TVTV (short for Top Value Television) was a San Francisco-based pioneering video collective founded in 1972 by Allen Rucker, Michael Shamberg, Tom Weinberg, Hudson Marquez and Megan Williams. Shamberg was author of the 1971 "do-it-yourself" video production manual Guerrilla Television. Over the years, more than thirty "guerrilla video" makers were participants in TVTV productions. They included members of the Ant Farm: Chip Lord, Doug Michels, Hudson Marquez and Curtis Schreier; the Videofreex, Skip Blumberg, Nancy Cain, Chuck Kennedy, and Parry Teasdale. TVTV pioneered the use of independent video based on wanting to change society and have a good time inventing new and then-revolutionary media, ½" Sony Portapak video equipment, and later embracing the ¾" video format.

The group made a series of unique socially significant historical documentaries such as:

Other participants in TVTV included designer Elan Soltes, producer David Axelrod, actor-comedian Bill Murray and his brother Brian Doyle-Murray, cinematographer Paul Goldsmith, actor and director Harold Ramis and producer Wendy Appel (aka Wendy Apple).

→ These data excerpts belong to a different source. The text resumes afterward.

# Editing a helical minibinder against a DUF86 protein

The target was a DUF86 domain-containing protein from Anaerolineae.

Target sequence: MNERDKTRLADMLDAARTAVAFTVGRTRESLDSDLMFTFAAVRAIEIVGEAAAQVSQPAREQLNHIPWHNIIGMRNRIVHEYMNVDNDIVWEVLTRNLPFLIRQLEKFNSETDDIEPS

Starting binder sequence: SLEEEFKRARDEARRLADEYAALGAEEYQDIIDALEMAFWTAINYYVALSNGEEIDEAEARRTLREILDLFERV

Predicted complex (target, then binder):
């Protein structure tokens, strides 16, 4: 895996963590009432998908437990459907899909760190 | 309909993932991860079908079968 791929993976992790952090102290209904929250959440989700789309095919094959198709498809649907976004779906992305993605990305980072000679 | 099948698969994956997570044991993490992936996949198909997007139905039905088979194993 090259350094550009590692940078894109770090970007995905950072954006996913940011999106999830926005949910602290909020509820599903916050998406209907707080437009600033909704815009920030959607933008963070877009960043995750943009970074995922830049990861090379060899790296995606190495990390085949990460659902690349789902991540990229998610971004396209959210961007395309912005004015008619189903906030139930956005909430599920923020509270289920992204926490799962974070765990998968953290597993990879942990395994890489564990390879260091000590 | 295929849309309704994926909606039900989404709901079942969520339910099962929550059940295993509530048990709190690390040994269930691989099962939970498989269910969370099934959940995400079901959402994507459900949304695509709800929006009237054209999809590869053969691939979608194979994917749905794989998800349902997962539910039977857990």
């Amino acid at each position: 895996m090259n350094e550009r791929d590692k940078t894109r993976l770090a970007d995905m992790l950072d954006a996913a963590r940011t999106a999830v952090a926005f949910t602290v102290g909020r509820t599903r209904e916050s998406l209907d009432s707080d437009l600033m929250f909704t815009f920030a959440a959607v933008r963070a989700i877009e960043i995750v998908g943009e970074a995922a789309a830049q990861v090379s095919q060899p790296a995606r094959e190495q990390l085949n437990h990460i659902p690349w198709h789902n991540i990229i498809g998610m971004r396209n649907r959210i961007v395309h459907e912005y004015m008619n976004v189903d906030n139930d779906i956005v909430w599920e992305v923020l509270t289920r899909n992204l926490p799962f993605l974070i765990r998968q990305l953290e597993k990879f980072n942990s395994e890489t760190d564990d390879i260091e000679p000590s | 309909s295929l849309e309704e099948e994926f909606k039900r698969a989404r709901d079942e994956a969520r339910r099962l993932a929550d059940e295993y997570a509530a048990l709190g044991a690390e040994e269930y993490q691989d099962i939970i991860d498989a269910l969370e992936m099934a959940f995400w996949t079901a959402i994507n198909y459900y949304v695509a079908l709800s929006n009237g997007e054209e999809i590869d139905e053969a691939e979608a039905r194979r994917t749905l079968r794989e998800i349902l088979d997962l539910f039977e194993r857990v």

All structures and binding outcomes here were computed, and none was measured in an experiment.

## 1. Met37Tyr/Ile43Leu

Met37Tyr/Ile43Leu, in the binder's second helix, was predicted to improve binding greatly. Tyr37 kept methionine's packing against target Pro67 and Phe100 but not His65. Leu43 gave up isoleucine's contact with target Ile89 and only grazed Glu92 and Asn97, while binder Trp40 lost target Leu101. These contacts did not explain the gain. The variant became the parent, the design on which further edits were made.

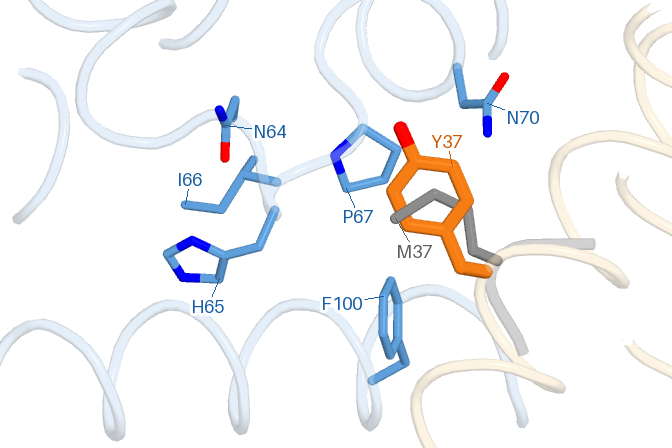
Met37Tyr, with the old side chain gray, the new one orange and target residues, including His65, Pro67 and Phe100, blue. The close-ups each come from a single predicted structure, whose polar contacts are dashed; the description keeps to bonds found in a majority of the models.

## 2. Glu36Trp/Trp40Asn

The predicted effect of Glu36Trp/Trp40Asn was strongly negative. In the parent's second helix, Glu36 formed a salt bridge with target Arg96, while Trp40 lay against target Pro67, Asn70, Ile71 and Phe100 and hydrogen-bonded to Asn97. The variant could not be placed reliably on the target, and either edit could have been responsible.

In 1976 -1977, experimental filmmaker Wheeler Winston Dixon briefly joined the collective, editing most of the Supervision series, as well as portions of the Hard Rain Special and the entirety of The TVTV Show.

TVTV's many alumni went onto careers of their own with the disbanding of the group in 1979, after a move to Los Angeles that brought many in the group more into the orbit of conventional filmmaking. Bill Murray went on to become an international film star; Michael Shamberg a film producer, most notably with his company Jersey Films, in collaboration with Stacey Sher and Danny DeVito; Allen Rucker became a writer and author; Wheeler Winston Dixon became an author and university professor; Harold Ramis went on to a long career as a mainstream film director, writer and actor.

Other TVTV members Skip Blumberg became a well known videographer and producer; Tom Weinberg produced more than 500 nonfiction broadcasts, local and national based in his hometown, Chicago; Elan Soltes emerged as a video graphic designer in Hollywood. One of the world's most influential video "communes," TVTV's influence is felt to this day on the many "guerrilla videos" on YouTube and other websites, as people now routinely use videography to get their message out to larger audiences.